* REQUIRED ACTION
Starting at the line below holding "A methionine lies" and stopping at the line holding "16, 4: 099973609007997630009440919400939204", print every line exactly, both ends included, and leave the rest out.

━━━ PROVIDED MATERIAL

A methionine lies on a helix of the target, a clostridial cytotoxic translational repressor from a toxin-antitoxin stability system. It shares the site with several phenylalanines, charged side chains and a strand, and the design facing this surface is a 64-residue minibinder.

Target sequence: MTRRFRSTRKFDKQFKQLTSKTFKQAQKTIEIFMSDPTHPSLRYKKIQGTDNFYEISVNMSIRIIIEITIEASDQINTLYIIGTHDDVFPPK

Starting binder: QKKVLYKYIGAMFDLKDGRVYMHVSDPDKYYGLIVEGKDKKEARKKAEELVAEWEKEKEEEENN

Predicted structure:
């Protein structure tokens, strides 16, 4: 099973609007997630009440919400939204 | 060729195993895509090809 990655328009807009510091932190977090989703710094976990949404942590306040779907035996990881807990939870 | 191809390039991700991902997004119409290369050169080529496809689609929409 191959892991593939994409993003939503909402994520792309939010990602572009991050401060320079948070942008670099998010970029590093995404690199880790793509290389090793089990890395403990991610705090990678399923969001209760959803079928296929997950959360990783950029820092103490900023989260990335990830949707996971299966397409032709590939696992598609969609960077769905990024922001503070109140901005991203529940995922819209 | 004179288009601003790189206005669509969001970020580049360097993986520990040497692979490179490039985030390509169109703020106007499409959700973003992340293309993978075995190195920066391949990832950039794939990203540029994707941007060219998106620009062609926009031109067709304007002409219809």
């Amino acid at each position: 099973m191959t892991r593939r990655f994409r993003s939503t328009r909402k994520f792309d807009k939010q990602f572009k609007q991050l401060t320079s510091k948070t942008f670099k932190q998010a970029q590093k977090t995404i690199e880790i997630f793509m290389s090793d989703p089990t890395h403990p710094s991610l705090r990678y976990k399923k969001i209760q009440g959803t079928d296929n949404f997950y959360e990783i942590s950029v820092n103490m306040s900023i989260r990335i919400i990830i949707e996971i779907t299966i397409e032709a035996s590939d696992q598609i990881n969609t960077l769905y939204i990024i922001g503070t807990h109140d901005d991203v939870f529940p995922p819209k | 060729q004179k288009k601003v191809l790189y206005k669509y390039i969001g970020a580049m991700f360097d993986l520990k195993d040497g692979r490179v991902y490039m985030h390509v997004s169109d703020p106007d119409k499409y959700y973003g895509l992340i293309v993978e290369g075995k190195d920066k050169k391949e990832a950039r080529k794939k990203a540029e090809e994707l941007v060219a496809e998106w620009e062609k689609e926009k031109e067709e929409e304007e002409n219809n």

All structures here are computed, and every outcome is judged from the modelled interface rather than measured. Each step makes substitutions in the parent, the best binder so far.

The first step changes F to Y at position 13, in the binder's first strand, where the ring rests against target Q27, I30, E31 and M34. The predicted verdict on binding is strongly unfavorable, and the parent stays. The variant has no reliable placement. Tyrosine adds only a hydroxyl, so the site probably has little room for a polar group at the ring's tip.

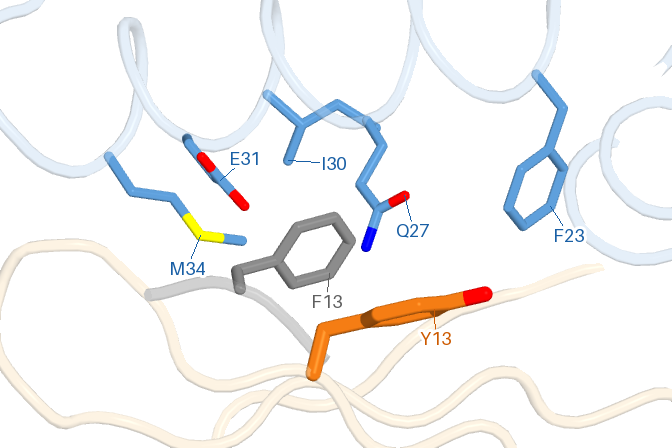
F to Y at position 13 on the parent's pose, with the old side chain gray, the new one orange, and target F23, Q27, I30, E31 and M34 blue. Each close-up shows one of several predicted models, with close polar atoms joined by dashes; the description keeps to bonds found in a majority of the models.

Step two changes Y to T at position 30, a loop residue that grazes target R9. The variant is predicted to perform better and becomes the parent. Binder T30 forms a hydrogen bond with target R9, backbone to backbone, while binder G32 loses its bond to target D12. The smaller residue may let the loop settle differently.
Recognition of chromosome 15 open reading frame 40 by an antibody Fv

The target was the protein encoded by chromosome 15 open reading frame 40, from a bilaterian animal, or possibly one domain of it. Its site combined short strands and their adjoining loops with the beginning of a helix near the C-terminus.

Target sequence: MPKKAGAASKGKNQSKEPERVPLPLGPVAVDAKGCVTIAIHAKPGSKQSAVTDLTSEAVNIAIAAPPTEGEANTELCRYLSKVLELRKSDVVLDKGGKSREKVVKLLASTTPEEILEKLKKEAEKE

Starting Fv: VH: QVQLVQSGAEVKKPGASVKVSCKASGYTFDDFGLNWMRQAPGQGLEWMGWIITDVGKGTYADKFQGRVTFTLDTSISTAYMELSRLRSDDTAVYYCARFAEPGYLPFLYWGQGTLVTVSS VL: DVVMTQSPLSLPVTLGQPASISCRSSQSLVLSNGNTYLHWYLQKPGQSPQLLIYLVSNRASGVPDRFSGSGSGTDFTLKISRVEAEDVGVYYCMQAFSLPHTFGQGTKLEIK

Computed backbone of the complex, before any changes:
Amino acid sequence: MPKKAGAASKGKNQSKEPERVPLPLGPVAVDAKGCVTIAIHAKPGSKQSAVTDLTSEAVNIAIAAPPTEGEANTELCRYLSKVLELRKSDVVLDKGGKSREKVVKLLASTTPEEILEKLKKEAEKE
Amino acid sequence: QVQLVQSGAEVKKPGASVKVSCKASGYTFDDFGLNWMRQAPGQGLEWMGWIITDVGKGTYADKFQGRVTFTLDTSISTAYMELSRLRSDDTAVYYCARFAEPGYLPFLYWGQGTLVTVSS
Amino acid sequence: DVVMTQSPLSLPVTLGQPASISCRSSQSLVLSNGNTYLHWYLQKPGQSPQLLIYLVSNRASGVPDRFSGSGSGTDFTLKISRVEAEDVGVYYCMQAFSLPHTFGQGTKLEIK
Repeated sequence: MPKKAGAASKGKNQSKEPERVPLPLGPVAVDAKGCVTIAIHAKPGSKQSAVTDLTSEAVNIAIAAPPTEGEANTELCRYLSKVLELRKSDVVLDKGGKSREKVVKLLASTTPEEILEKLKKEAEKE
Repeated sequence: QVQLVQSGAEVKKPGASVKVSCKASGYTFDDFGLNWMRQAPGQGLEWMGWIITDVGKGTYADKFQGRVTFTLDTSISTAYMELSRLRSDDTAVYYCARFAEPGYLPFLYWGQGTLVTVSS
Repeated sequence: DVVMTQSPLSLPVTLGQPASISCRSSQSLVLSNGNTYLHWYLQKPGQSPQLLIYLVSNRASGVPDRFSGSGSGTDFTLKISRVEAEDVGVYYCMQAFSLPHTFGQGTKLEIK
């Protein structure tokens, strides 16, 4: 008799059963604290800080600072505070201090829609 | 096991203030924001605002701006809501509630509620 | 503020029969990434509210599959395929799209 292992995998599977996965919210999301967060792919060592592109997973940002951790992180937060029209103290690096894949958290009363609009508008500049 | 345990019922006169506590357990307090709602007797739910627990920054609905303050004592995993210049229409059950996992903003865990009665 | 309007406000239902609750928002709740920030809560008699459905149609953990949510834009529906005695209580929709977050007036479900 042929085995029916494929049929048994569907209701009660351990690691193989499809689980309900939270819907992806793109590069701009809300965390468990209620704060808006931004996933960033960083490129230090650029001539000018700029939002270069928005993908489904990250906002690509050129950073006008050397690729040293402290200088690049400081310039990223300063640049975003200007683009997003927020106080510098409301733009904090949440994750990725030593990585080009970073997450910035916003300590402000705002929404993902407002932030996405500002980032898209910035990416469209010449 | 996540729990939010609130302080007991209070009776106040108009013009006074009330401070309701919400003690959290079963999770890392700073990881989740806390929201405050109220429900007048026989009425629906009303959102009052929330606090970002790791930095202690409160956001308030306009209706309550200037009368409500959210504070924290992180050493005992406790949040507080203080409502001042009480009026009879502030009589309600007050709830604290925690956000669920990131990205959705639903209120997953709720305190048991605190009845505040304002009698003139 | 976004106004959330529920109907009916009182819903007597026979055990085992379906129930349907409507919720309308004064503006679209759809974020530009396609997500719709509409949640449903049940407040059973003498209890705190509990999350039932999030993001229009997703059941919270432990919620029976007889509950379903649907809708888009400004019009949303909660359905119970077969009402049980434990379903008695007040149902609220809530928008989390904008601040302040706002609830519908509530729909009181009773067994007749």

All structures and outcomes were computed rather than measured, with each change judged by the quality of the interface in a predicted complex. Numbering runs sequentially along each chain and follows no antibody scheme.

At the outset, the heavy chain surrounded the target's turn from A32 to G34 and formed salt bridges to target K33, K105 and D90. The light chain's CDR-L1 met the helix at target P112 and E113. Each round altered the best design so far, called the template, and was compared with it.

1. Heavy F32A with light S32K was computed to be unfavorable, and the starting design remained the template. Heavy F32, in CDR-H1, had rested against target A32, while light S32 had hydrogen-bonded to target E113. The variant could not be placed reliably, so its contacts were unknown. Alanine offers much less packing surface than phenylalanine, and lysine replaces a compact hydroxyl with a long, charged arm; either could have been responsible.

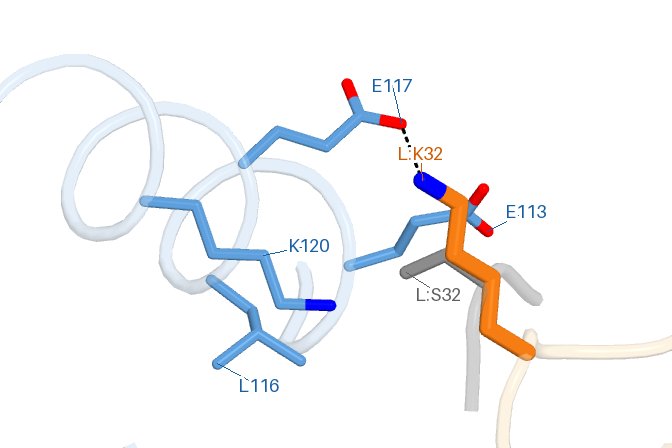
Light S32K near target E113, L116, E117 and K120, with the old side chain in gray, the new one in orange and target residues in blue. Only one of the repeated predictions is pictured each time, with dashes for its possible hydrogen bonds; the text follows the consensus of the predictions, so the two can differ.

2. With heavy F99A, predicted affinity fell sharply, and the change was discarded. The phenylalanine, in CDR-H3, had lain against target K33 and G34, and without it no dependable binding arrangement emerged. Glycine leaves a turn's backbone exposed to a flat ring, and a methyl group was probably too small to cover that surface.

━━━━━━
━━━ PROVIDED MATERIAL

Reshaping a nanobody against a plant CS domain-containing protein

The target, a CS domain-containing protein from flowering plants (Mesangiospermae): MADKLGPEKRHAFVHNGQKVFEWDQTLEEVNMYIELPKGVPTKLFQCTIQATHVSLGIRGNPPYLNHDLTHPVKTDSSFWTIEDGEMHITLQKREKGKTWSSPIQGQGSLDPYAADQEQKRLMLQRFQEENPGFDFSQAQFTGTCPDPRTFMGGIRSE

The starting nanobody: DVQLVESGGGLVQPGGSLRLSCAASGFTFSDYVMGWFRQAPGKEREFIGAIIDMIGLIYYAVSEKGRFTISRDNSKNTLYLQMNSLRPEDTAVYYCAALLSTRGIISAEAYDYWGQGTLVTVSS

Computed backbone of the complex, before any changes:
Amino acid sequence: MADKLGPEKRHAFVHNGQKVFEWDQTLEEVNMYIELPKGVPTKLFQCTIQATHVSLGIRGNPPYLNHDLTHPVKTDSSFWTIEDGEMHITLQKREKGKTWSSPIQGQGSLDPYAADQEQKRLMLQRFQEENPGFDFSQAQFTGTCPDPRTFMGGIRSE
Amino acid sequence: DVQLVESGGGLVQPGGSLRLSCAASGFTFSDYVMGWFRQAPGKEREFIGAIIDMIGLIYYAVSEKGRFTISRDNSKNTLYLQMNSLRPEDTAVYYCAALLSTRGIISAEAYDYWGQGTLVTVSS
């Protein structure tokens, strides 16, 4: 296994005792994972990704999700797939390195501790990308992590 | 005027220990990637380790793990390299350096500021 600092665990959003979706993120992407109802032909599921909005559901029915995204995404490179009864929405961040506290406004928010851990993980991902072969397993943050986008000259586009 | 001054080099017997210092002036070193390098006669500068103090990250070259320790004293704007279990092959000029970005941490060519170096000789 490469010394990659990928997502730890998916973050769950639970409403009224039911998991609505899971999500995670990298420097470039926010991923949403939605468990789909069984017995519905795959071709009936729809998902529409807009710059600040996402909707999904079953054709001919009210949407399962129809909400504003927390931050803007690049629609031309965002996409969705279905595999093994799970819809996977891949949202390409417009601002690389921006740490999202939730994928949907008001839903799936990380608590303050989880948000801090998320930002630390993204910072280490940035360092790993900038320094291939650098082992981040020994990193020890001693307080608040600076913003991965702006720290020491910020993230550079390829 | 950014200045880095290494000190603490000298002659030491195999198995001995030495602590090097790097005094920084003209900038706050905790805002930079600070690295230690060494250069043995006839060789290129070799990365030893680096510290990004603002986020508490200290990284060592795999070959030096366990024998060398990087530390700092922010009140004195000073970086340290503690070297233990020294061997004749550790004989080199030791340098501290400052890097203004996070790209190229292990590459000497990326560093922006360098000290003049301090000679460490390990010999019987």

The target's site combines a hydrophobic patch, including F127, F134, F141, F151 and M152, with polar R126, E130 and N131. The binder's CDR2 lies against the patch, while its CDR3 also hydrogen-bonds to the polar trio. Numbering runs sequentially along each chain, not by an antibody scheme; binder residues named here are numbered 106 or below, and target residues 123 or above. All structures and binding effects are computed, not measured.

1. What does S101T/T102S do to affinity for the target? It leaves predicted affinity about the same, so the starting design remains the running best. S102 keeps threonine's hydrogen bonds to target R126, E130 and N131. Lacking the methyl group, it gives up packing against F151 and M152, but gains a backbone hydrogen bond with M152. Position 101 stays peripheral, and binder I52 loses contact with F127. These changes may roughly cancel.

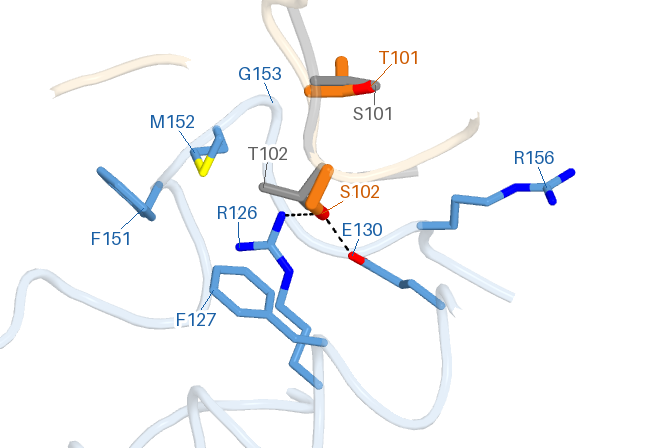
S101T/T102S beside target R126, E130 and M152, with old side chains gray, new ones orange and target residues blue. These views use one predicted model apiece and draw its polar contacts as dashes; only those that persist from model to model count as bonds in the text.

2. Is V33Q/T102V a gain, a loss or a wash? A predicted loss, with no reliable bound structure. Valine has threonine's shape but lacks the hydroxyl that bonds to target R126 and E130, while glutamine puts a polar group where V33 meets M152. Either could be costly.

━━━━━━

* ANSWER FOR THE TASK
A methionine lies on a helix of the target, a clostridial cytotoxic translational repressor from a toxin-antitoxin stability system. It shares the site with several phenylalanines, charged side chains and a strand, and the design facing this surface is a 64-residue minibinder.

Target sequence: MTRRFRSTRKFDKQFKQLTSKTFKQAQKTIEIFMSDPTHPSLRYKKIQGTDNFYEISVNMSIRIIIEITIEASDQINTLYIIGTHDDVFPPK

Starting binder: QKKVLYKYIGAMFDLKDGRVYMHVSDPDKYYGLIVEGKDKKEARKKAEELVAEWEKEKEEEENN

Predicted structure:
């Protein structure tokens, strides 16, 4: 099973609007997630009440919400939204 | 060729195993895509090809 990655328009807009510091932190977090989703710094976990949404942590306040779907035996990881807990939870 | 191809390039991700991902997004119409290369050169080529496809689609929409 191959892991593939994409993003939503909402994520792309939010990602572009991050401060320079948070942008670099998010970029590093995404690199880790793509290389090793089990890395403990991610705090990678399923969001209760959803079928296929997950959360990783950029820092103490900023989260990335990830949707996971299966397409032709590939696992598609969609960077769905990024922001503070109140901005991203529940995922819209 | 004179288009601003790189206005669509969001970020580049360097993986520990040497692979490179490039985030390509169109703020106007499409959700973003992340293309993978075995190195920066391949990832950039794939990203540029994707941007060219998106620009062609926009031109067709304007002409219809």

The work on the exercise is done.